You need to sort yourself out. First of all you need to find out if you even want to be with guys, girls, or which ever fits your mood. Try exploring your sexuality and find out what you want. You will do yourself no good wasting time with boys making you unfulfilled that could have been better spent smashing gashes with lasses that make you happier.

Ex-friend sounds like he won't actually be a good boyfriend because of how much he shit talks others, tries to emotionally manipulate you, and doesn't know how to recognize and "see" you.

Learn to be happy by yourself or you will never know how to be happy with someone else.

[–] [email protected] 4 points 6 hours ago* (last edited 6 hours ago)

Best advice I can give at 40 is simple: Don't worry or even think about dating anyone because of relationship reasons. Be the best version of you and make yourself happy first. If you are balanced and in a good place, you'll meet someone in similar straights and it will work out right.

Try volunteering in your community for a day. Just try it. Meeting people that are also volunteering is a good way to find great people that have the kinds of qualities that lead to life long friends. It will also put life in perspective.

Chasing relationships always lead me to bad places.

[–] [email protected] 4 points 7 hours ago

You said you probably don’t like guys. Your bio says you’re a lesbian. Could you perhaps try to find girls who act the way you’re looking for and forget the other people? That man is not healthy for you, and you could just be looking for anyone out of loneliness.

Good luck to you 🫂

[–] [email protected] 3 points 6 hours ago

Lol do not use that man just to solve your loneliness. That’s borderline abusive behaviour. On the other end it also sounds like this guy is a crazy asshole and you shouldn’t try to date him because he sounds like he sucks ass.

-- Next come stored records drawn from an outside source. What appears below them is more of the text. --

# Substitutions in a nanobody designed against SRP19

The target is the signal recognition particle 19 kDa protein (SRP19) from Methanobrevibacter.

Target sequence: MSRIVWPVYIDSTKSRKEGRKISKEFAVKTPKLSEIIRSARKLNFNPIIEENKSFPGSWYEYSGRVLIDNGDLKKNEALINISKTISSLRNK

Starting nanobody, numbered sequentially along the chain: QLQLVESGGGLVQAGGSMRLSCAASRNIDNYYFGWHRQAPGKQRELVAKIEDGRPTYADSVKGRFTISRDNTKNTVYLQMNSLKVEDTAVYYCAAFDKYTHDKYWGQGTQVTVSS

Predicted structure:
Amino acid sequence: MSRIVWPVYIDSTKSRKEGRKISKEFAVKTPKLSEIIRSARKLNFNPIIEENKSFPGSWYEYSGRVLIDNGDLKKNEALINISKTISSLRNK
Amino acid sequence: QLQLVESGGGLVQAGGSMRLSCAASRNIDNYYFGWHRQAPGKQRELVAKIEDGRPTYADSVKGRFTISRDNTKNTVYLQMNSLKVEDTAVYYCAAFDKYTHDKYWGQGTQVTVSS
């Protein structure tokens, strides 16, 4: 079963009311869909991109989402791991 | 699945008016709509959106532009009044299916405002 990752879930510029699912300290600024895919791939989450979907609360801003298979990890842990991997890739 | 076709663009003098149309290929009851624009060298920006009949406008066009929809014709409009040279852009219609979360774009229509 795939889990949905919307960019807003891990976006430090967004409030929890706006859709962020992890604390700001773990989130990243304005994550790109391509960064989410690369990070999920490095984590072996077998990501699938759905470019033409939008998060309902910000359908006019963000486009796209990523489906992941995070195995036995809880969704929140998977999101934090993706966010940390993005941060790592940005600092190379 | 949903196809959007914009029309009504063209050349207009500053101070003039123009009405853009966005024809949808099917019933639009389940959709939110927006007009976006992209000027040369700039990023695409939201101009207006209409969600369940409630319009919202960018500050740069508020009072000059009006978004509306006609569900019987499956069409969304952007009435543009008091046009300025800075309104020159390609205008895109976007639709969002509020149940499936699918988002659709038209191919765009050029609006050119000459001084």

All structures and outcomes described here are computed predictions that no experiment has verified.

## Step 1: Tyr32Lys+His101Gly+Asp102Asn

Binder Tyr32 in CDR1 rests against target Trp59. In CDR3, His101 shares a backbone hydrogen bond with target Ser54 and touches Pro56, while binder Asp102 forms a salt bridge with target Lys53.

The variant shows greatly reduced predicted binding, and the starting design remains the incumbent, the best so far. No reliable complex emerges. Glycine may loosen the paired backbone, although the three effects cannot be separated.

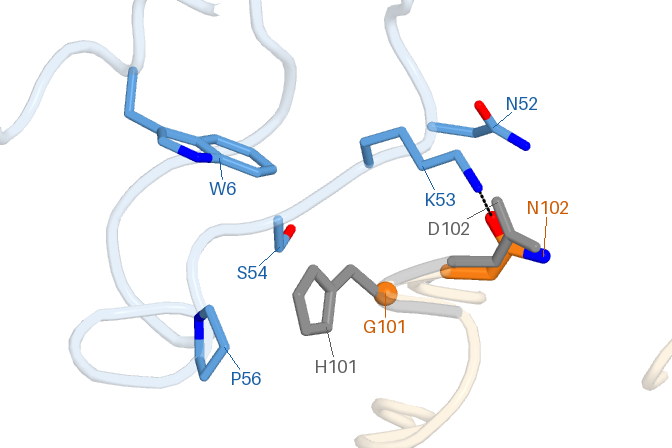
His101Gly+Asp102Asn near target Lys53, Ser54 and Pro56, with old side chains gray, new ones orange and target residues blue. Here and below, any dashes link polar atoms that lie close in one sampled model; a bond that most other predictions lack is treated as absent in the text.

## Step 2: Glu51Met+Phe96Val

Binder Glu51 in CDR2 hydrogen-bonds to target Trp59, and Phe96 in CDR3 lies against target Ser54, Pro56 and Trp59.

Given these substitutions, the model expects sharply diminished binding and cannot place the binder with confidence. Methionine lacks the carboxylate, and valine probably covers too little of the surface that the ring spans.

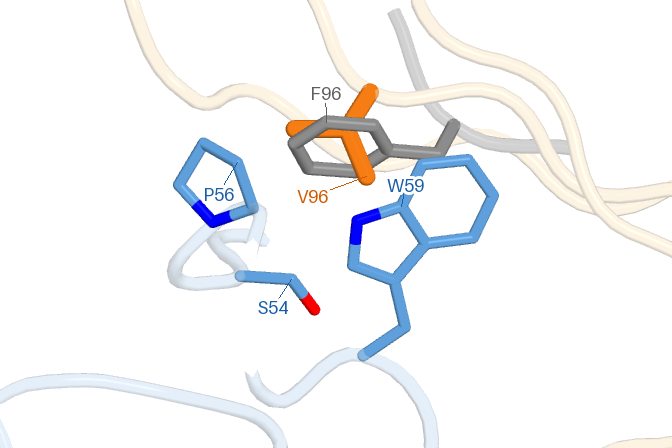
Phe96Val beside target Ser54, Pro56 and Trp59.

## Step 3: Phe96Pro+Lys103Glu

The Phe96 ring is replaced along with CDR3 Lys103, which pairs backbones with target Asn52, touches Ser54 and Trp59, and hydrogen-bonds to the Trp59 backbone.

[–] [email protected] 1 points 6 hours ago

My simple adive : do what you want to do and don't do what's you don't want to do.

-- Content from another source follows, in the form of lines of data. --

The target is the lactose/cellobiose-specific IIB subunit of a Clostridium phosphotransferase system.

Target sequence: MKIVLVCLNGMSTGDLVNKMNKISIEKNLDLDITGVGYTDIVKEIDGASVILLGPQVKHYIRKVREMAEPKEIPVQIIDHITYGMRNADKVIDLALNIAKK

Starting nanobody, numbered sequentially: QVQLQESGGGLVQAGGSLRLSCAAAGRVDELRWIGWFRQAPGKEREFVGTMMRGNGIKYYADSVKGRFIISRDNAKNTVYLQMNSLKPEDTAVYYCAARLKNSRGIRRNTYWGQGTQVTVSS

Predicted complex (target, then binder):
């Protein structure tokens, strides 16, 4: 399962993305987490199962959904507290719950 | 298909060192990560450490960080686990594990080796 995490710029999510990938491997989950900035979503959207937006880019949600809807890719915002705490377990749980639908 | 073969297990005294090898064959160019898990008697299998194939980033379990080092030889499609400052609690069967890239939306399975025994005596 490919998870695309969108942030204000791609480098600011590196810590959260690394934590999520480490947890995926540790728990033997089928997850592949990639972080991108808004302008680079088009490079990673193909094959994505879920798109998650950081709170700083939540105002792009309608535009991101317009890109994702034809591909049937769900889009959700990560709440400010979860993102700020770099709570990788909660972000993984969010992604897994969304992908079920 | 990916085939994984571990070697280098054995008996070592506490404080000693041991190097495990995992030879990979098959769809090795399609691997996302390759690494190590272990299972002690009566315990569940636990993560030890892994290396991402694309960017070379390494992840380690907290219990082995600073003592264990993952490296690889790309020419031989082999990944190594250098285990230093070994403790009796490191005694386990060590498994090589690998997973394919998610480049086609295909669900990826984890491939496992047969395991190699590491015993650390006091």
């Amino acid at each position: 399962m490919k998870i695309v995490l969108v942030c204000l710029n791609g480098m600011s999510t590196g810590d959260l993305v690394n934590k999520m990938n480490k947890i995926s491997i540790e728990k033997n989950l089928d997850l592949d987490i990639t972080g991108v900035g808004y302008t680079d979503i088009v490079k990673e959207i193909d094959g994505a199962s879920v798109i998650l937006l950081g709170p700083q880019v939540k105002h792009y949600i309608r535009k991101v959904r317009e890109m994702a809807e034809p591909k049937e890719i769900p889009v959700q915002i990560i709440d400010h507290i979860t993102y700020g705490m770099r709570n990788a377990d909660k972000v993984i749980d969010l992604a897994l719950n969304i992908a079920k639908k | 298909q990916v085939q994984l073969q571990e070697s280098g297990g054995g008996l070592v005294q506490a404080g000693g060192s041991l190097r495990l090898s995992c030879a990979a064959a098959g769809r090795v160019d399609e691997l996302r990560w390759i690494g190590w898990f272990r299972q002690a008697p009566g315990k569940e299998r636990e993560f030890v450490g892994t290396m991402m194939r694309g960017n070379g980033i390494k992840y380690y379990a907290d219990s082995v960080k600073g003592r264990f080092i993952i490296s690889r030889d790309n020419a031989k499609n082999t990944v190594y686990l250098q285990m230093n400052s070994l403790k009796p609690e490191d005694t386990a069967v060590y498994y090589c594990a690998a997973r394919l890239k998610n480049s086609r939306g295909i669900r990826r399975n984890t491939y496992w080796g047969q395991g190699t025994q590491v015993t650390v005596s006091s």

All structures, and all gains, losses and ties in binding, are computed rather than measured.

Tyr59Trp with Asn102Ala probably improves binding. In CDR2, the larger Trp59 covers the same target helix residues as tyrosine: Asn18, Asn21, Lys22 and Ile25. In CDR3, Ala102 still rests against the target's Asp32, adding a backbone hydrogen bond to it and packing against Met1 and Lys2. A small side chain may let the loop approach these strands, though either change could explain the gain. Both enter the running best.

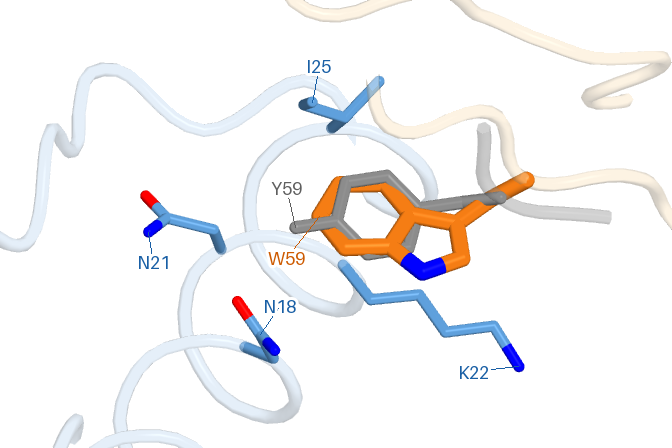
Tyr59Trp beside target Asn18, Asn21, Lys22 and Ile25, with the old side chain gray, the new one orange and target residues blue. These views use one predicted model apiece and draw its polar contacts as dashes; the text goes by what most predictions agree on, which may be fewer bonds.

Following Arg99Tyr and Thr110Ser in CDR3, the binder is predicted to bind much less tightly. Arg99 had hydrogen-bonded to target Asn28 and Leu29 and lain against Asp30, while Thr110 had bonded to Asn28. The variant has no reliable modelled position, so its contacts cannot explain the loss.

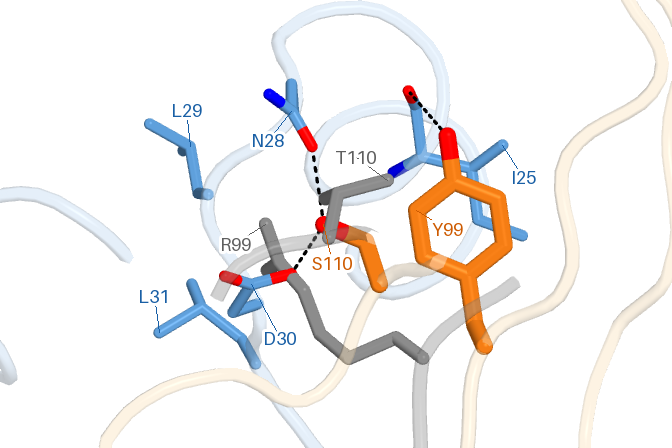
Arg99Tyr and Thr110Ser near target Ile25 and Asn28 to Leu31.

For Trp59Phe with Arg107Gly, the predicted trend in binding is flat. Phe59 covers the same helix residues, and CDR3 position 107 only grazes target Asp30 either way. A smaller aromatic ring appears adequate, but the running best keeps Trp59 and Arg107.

[–] [email protected] 1 points 6 hours ago

You describe the ex friend as pressuring you to dump you (in the past) to dump your (at the time) bf and date him instead. This is a person who doesn't respect your agency or value your happiness.

It's possible he could be a pleasant experience for a little while, but it wouldn't last. He wants to be with you not because he believes he can make you happy--that is the foundation of a worthwhile relationship.

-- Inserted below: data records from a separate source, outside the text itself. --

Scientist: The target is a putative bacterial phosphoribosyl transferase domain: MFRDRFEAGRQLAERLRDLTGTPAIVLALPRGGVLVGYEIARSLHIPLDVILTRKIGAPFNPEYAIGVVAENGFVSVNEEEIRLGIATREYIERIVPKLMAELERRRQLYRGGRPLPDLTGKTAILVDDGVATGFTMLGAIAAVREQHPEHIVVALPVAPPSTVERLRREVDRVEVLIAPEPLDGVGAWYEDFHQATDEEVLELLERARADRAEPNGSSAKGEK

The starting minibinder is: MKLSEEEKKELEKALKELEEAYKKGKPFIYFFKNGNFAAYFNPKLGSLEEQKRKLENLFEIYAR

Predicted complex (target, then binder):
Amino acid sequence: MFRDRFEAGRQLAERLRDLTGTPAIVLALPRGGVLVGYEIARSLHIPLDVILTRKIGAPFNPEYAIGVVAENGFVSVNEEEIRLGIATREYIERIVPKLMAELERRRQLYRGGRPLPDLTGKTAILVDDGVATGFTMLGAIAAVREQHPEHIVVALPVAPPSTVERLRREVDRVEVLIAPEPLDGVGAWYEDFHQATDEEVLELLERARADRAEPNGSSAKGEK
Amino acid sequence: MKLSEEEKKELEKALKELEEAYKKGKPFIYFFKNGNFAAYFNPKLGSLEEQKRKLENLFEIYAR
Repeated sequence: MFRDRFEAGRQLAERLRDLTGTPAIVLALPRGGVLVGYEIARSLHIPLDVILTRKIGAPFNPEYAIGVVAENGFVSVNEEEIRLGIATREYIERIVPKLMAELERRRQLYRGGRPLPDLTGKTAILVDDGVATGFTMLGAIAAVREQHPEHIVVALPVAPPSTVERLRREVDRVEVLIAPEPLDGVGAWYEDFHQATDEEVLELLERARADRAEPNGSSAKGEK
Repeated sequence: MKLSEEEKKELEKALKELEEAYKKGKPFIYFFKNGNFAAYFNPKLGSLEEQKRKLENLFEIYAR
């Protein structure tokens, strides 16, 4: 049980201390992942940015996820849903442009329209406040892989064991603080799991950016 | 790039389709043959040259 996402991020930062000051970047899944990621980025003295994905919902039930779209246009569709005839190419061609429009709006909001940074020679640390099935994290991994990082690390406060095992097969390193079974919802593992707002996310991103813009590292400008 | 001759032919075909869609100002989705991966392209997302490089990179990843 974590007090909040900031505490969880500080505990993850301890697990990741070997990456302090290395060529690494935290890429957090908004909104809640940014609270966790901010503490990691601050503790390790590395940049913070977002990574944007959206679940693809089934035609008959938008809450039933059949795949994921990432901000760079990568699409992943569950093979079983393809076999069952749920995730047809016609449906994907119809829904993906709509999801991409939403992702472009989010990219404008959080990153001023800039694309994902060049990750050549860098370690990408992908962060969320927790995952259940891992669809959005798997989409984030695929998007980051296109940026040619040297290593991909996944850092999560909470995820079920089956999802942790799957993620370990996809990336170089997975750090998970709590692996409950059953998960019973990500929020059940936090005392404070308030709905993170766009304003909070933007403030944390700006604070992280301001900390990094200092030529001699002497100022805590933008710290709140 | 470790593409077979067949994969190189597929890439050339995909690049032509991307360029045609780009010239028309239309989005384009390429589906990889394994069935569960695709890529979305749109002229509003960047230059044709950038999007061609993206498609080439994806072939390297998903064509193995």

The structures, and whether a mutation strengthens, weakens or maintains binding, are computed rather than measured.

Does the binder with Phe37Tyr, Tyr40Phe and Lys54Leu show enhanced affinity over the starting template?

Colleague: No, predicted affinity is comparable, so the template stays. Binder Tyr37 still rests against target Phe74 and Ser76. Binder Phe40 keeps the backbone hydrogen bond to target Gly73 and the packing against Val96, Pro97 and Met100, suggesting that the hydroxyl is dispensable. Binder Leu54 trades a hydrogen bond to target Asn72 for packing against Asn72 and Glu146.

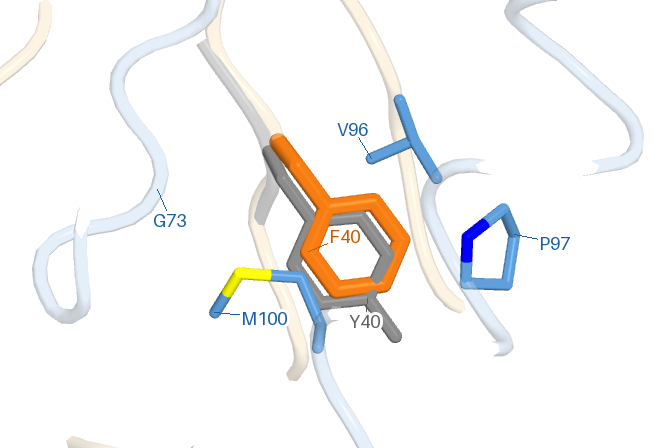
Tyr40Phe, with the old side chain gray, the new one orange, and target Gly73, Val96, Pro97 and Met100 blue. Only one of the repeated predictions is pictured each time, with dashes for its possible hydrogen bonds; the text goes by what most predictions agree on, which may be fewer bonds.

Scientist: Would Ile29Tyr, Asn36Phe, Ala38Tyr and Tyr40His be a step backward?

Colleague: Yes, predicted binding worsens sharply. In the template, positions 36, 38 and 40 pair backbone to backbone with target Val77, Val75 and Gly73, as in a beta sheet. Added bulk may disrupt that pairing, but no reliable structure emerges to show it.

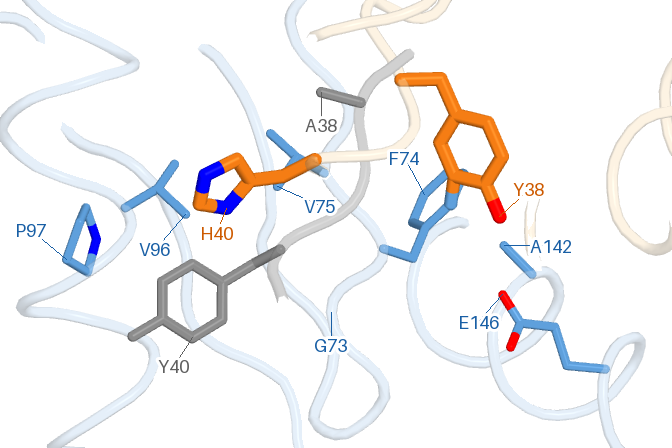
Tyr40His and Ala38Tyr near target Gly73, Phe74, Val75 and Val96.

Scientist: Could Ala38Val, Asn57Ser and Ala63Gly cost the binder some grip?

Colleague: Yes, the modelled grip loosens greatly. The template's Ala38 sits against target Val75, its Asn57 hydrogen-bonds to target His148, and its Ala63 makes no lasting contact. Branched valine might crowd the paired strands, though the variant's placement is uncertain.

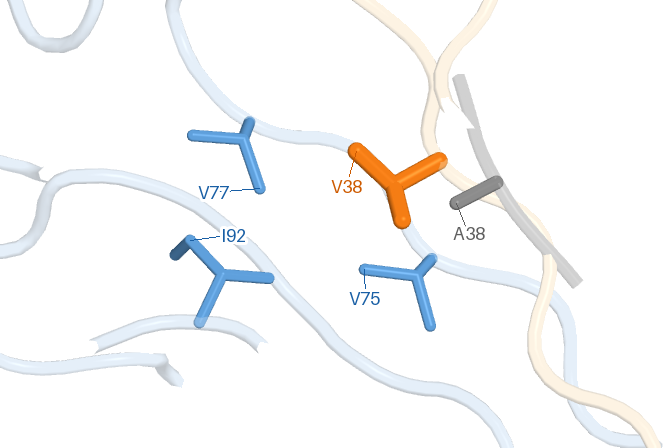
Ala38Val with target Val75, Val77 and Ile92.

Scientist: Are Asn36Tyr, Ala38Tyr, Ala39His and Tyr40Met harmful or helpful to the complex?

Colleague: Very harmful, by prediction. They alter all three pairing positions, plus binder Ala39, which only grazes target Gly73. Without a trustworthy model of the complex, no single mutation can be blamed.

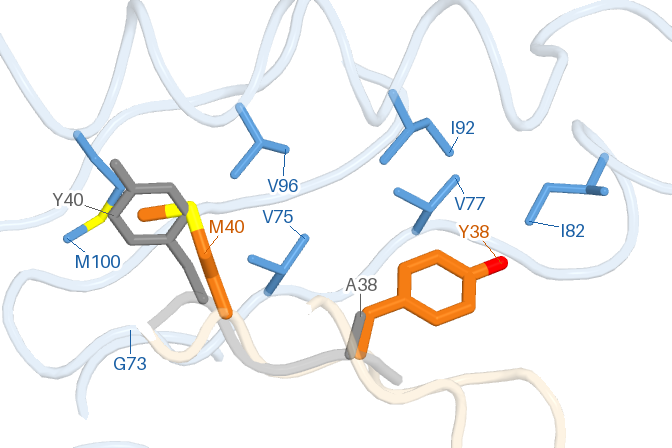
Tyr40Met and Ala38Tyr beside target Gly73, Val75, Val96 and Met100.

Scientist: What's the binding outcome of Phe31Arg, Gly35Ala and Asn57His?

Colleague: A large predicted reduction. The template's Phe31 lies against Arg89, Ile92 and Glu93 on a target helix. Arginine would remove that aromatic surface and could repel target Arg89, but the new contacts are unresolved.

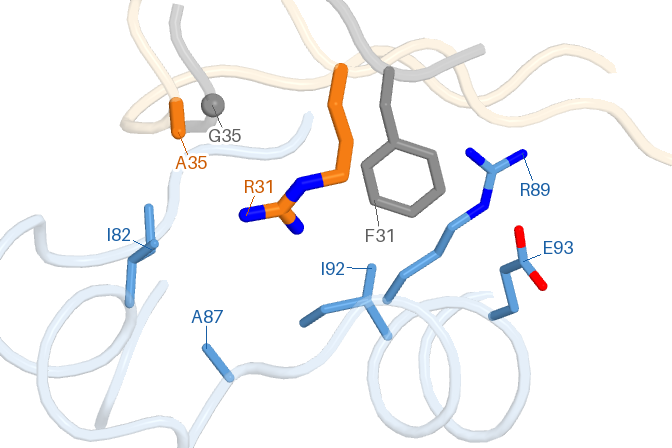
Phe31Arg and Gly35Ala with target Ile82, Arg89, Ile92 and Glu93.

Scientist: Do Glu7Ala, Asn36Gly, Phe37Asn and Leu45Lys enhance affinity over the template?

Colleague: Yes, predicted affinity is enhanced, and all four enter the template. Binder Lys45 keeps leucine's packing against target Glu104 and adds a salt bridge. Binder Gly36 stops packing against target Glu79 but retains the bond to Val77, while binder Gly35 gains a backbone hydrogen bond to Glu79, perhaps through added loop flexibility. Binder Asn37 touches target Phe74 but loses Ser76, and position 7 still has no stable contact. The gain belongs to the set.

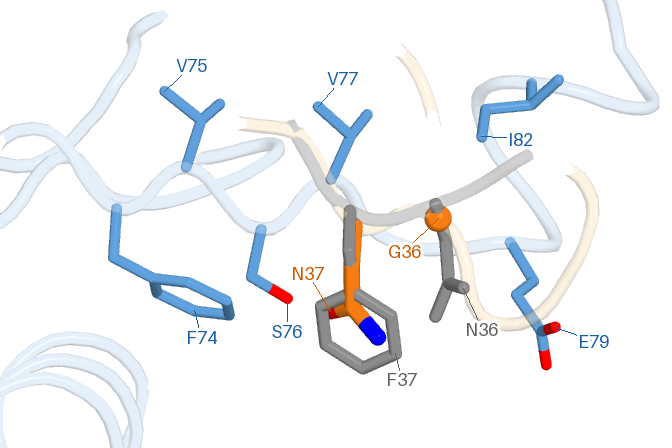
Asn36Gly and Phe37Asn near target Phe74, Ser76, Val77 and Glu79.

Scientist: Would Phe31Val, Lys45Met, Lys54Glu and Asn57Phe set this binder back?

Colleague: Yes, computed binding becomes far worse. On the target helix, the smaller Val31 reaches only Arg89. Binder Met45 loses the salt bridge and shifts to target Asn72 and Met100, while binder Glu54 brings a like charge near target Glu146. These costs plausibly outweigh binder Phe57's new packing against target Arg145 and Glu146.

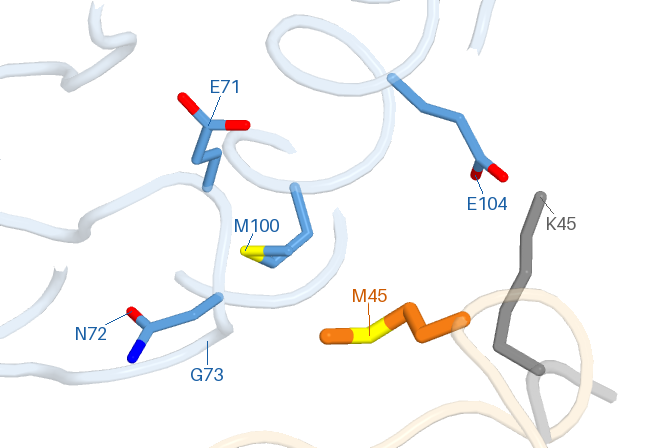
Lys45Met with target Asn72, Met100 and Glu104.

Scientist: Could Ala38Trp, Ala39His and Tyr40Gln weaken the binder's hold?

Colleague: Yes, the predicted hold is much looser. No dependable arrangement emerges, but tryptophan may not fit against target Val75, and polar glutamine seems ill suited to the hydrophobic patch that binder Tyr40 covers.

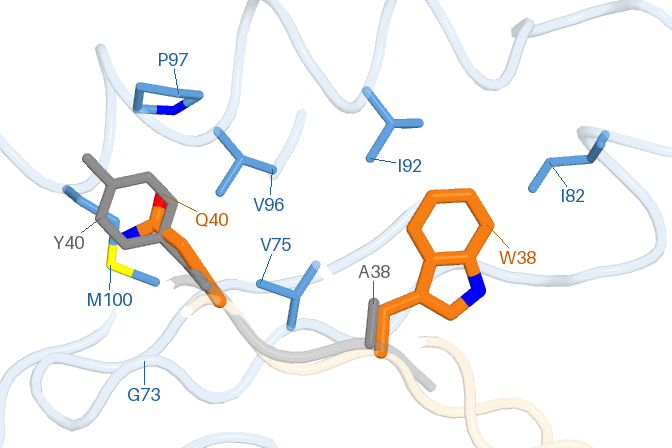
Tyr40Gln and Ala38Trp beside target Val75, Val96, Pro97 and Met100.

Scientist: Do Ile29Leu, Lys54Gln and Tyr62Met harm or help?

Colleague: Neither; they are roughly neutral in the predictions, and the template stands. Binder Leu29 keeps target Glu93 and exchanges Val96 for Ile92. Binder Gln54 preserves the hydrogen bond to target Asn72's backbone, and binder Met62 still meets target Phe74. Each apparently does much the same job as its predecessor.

Rather, he wants to be with you because he has fantasies about the person he imagines you are. He doesn't care about who you are, if he did he would care about the relationship you were in and would care about your choice to be in it. He "cares" about who he imagines you are, his fantasy girl who wants him enough to leave her partner. If he were to find out you're a person, a human person who doesn't idolize him, the target of his fantasies would change.